'''
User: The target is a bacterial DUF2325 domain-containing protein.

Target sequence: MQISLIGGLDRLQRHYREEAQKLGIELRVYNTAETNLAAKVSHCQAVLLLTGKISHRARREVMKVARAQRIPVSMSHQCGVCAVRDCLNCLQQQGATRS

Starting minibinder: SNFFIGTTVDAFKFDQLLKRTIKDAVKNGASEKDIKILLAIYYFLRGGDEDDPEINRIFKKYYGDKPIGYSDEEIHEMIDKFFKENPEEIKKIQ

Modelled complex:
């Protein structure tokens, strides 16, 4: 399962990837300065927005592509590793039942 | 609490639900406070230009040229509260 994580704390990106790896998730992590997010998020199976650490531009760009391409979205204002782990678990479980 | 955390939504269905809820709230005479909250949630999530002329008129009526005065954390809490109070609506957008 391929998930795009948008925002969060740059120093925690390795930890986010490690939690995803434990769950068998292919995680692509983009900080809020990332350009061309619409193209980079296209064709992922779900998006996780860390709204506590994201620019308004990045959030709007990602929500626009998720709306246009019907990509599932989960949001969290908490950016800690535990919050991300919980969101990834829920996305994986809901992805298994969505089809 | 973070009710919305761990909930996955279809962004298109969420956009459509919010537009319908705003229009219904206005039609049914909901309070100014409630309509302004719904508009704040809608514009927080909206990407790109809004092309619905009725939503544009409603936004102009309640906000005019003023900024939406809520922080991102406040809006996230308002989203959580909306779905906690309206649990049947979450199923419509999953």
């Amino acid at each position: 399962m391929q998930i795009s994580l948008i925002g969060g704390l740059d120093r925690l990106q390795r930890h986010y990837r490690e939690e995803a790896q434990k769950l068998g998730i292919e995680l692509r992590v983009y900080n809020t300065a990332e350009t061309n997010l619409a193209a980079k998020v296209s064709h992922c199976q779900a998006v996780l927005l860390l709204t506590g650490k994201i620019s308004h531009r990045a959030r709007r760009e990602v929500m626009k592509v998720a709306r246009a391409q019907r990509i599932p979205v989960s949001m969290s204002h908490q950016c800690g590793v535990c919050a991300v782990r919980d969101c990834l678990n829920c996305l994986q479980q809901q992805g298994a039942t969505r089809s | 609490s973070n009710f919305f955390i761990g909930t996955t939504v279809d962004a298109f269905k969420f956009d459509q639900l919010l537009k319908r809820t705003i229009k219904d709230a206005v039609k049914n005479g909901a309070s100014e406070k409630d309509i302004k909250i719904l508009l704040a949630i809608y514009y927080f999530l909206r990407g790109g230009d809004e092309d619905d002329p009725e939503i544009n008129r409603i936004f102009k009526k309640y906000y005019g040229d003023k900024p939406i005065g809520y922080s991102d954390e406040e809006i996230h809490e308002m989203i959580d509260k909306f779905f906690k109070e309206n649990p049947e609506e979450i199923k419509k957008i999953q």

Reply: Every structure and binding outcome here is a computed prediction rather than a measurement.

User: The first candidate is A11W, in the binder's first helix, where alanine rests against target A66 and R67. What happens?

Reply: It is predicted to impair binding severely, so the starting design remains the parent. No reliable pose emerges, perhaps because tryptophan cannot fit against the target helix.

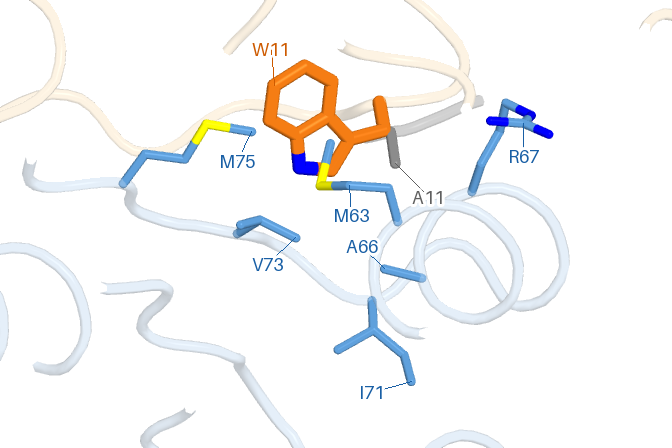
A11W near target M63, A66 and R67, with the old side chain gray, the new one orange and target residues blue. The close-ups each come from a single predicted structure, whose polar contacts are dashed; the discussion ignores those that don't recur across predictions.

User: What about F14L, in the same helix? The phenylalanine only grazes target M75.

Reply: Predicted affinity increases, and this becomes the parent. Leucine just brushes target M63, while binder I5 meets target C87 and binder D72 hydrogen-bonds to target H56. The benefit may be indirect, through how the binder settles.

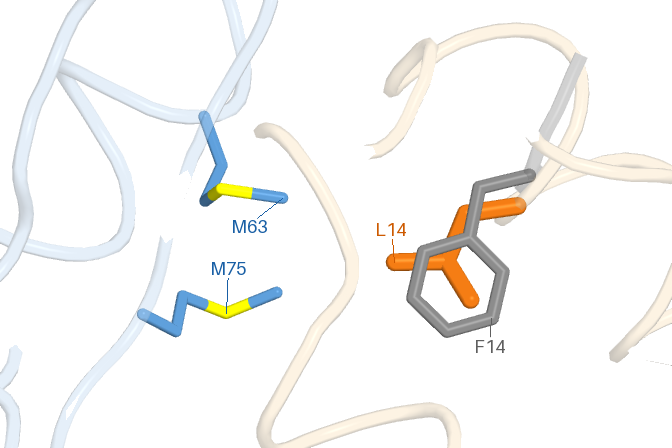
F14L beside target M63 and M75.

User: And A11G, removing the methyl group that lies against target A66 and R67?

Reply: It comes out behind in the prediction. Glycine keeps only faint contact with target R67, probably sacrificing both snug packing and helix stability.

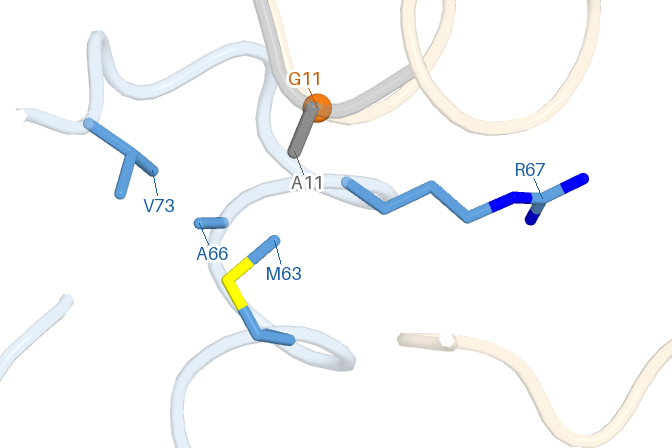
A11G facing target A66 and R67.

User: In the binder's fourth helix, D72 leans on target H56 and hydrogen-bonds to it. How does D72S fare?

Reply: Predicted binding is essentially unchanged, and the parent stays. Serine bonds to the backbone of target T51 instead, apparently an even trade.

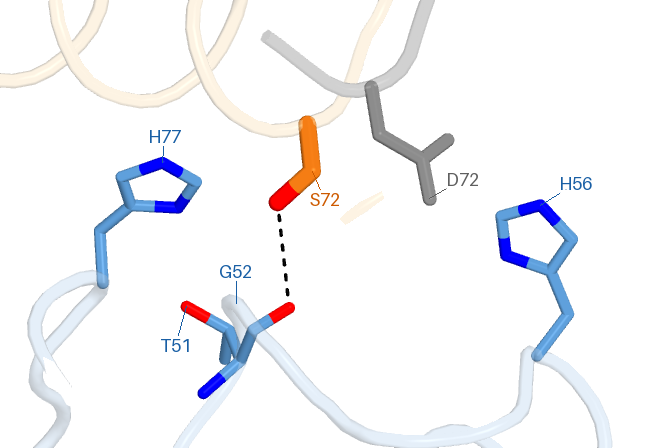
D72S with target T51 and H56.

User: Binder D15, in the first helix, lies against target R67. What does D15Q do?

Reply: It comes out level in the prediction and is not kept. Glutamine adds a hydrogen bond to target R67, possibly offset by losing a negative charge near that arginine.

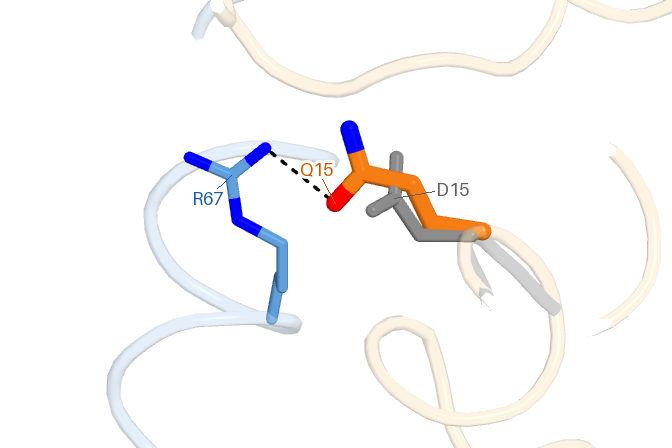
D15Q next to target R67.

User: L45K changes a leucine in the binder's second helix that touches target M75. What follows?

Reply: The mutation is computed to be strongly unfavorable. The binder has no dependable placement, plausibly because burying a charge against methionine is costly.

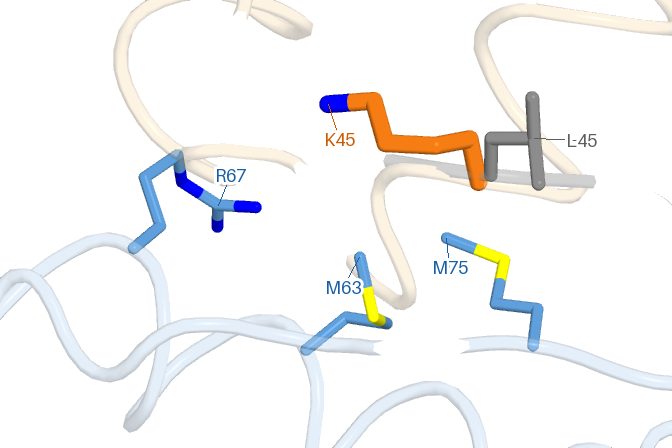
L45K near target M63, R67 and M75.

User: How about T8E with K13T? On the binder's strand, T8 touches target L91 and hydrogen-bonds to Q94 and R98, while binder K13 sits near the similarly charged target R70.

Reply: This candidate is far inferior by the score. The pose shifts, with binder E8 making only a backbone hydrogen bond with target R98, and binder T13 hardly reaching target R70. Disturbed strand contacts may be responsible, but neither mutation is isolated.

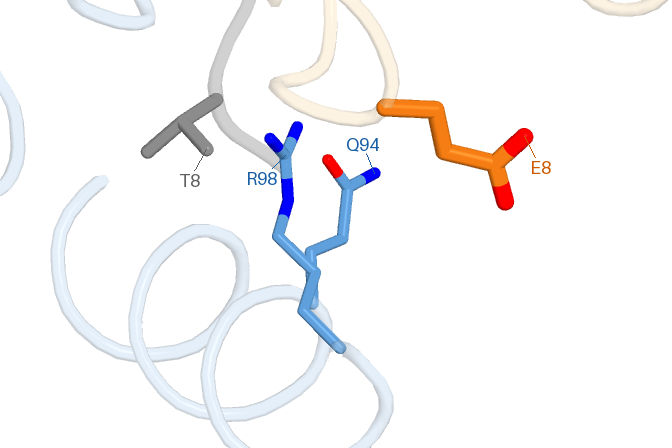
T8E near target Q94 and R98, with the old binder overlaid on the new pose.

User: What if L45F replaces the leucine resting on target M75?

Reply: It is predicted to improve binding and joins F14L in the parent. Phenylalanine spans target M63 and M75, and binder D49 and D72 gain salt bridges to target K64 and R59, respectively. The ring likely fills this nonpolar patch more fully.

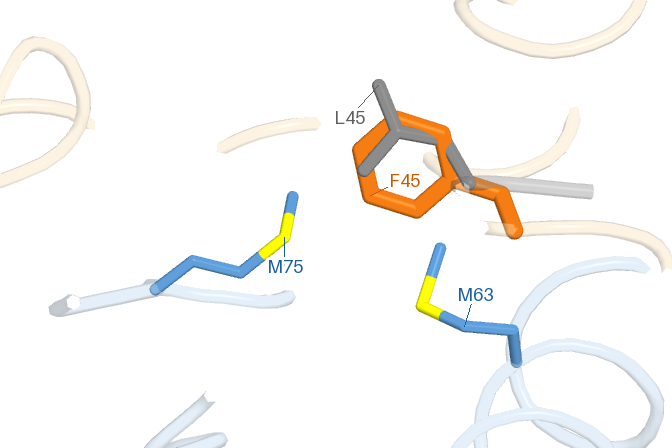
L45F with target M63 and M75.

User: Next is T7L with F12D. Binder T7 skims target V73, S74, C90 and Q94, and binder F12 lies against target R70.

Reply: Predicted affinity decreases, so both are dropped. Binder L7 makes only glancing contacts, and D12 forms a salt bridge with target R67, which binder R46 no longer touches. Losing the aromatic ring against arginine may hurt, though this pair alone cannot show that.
'''
--- How to complete this task ---
Lines in the material above that include the string "computed" should be listed.

--- Solution ---
Reply: Every structure and binding outcome here is a computed prediction rather than a measurement.
Reply: The mutation is computed to be strongly unfavorable. The binder has no dependable placement, plausibly because burying a charge against methionine is costly.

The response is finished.